── DATA LISTING

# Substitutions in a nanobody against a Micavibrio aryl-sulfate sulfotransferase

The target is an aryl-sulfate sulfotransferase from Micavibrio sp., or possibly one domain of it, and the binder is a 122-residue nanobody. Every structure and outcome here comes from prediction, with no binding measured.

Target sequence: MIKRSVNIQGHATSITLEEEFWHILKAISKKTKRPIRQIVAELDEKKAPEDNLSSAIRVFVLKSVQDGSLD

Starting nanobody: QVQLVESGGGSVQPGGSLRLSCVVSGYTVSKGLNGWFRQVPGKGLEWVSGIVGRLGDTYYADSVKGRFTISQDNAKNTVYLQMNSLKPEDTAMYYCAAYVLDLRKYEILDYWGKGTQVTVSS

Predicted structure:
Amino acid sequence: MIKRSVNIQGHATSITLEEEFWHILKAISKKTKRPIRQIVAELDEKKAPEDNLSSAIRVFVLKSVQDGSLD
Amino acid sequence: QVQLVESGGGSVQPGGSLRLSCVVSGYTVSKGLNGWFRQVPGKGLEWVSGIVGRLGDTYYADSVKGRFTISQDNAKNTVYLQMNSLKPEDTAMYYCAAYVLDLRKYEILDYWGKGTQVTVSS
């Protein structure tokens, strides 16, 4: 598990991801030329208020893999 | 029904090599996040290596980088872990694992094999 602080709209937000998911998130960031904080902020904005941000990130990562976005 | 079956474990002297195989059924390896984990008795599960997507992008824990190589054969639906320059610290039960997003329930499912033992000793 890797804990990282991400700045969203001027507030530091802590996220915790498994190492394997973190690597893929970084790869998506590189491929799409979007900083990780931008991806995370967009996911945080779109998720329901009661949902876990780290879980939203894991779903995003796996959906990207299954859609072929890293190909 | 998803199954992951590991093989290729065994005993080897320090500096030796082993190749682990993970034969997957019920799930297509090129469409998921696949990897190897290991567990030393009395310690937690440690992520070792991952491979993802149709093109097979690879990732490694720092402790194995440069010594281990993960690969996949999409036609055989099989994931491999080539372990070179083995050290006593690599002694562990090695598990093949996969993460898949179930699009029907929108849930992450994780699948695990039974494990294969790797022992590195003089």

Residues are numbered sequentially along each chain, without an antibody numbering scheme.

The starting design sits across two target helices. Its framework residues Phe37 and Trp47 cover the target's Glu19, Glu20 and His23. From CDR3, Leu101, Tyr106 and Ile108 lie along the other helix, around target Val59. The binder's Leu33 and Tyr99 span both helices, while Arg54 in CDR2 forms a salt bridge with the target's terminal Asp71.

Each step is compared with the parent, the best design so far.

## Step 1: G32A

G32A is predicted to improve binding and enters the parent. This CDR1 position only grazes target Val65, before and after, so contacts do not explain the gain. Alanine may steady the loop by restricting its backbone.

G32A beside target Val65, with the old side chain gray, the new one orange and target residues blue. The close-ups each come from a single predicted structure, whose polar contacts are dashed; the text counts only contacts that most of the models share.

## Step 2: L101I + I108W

────

**TASK OBJECTIVE:** Would you give the listing again, word for word?

**ANSWER SECTION:**
# Substitutions in a nanobody against a Micavibrio aryl-sulfate sulfotransferase

The target is an aryl-sulfate sulfotransferase from Micavibrio sp., or possibly one domain of it, and the binder is a 122-residue nanobody. Every structure and outcome here comes from prediction, with no binding measured.

Target sequence: MIKRSVNIQGHATSITLEEEFWHILKAISKKTKRPIRQIVAELDEKKAPEDNLSSAIRVFVLKSVQDGSLD

Starting nanobody: QVQLVESGGGSVQPGGSLRLSCVVSGYTVSKGLNGWFRQVPGKGLEWVSGIVGRLGDTYYADSVKGRFTISQDNAKNTVYLQMNSLKPEDTAMYYCAAYVLDLRKYEILDYWGKGTQVTVSS

Predicted structure:
Amino acid sequence: MIKRSVNIQGHATSITLEEEFWHILKAISKKTKRPIRQIVAELDEKKAPEDNLSSAIRVFVLKSVQDGSLD
Amino acid sequence: QVQLVESGGGSVQPGGSLRLSCVVSGYTVSKGLNGWFRQVPGKGLEWVSGIVGRLGDTYYADSVKGRFTISQDNAKNTVYLQMNSLKPEDTAMYYCAAYVLDLRKYEILDYWGKGTQVTVSS
């Protein structure tokens, strides 16, 4: 598990991801030329208020893999 | 029904090599996040290596980088872990694992094999 602080709209937000998911998130960031904080902020904005941000990130990562976005 | 079956474990002297195989059924390896984990008795599960997507992008824990190589054969639906320059610290039960997003329930499912033992000793 890797804990990282991400700045969203001027507030530091802590996220915790498994190492394997973190690597893929970084790869998506590189491929799409979007900083990780931008991806995370967009996911945080779109998720329901009661949902876990780290879980939203894991779903995003796996959906990207299954859609072929890293190909 | 998803199954992951590991093989290729065994005993080897320090500096030796082993190749682990993970034969997957019920799930297509090129469409998921696949990897190897290991567990030393009395310690937690440690992520070792991952491979993802149709093109097979690879990732490694720092402790194995440069010594281990993960690969996949999409036609055989099989994931491999080539372990070179083995050290006593690599002694562990090695598990093949996969993460898949179930699009029907929108849930992450994780699948695990039974494990294969790797022992590195003089």

Residues are numbered sequentially along each chain, without an antibody numbering scheme.

The starting design sits across two target helices. Its framework residues Phe37 and Trp47 cover the target's Glu19, Glu20 and His23. From CDR3, Leu101, Tyr106 and Ile108 lie along the other helix, around target Val59. The binder's Leu33 and Tyr99 span both helices, while Arg54 in CDR2 forms a salt bridge with the target's terminal Asp71.

Each step is compared with the parent, the best design so far.

## Step 1: G32A

G32A is predicted to improve binding and enters the parent. This CDR1 position only grazes target Val65, before and after, so contacts do not explain the gain. Alanine may steady the loop by restricting its backbone.

G32A beside target Val65, with the old side chain gray, the new one orange and target residues blue. The close-ups each come from a single predicted structure, whose polar contacts are dashed; the text counts only contacts that most of the models share.

## Step 2: L101I + I108W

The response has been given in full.